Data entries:

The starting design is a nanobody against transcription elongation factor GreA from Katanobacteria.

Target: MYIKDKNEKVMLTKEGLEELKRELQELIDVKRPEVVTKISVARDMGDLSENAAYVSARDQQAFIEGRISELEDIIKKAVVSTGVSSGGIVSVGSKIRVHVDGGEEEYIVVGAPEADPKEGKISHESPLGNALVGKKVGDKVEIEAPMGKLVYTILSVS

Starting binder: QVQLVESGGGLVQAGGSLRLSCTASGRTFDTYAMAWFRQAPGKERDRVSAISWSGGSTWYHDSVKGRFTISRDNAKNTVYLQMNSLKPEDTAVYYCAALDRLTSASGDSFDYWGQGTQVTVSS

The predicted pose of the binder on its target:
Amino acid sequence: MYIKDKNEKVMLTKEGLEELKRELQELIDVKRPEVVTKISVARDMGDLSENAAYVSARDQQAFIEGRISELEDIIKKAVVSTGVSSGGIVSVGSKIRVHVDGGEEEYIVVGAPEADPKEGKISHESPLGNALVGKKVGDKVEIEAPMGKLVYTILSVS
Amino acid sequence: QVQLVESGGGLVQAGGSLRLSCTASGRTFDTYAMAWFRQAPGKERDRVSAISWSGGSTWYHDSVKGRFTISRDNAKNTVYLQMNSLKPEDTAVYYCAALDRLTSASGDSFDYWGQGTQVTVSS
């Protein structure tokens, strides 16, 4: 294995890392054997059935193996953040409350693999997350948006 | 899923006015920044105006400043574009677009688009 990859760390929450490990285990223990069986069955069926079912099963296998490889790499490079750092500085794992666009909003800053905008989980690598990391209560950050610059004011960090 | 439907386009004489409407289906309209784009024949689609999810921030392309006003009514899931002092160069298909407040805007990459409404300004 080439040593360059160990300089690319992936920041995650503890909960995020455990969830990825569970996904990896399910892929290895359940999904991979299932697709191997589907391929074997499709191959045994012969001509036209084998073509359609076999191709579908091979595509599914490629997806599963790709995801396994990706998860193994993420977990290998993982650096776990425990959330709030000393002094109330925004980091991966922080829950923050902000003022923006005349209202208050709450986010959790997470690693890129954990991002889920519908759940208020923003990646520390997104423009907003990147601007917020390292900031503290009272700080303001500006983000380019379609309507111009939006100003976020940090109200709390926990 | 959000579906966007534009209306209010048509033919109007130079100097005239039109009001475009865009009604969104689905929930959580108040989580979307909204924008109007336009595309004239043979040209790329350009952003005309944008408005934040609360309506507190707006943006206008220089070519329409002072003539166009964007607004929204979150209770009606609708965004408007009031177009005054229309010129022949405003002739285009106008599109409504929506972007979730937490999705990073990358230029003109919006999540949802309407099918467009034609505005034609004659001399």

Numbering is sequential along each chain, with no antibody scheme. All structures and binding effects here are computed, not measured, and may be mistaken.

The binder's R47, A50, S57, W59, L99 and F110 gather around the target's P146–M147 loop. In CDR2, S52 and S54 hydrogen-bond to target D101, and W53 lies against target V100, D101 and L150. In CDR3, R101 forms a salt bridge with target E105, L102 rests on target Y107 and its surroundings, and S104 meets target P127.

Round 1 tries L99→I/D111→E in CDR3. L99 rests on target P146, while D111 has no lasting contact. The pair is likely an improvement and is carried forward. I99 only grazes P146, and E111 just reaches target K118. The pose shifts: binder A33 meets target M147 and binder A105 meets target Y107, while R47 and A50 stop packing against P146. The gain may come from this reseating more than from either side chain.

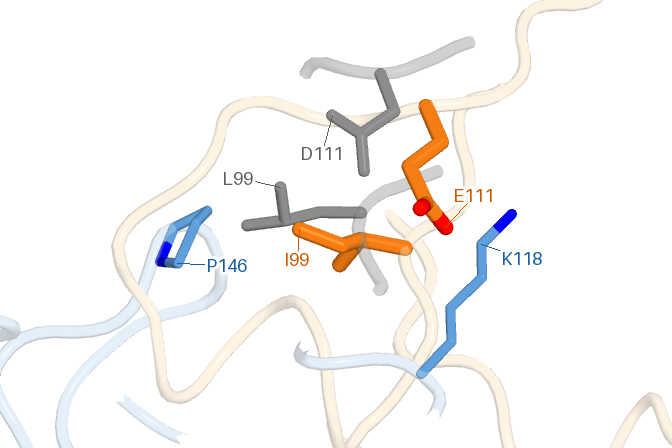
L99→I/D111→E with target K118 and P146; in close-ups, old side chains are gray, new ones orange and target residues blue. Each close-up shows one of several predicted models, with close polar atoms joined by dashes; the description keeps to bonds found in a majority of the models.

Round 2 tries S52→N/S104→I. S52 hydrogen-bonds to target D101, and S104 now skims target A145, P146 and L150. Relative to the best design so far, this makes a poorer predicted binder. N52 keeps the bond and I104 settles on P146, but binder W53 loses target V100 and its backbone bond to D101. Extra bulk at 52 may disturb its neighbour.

» WORK ITEM
In the records above, find each line that mentions the word "against", and copy it.

» ANSWER TO THIS TASK
The starting design is a nanobody against transcription elongation factor GreA from Katanobacteria.
The binder's R47, A50, S57, W59, L99 and F110 gather around the target's P146–M147 loop. In CDR2, S52 and S54 hydrogen-bond to target D101, and W53 lies against target V100, D101 and L150. In CDR3, R101 forms a salt bridge with target E105, L102 rests on target Y107 and its surroundings, and S104 meets target P127.
Round 1 tries L99→I/D111→E in CDR3. L99 rests on target P146, while D111 has no lasting contact. The pair is likely an improvement and is carried forward. I99 only grazes P146, and E111 just reaches target K118. The pose shifts: binder A33 meets target M147 and binder A105 meets target Y107, while R47 and A50 stop packing against P146. The gain may come from this reseating more than from either side chain.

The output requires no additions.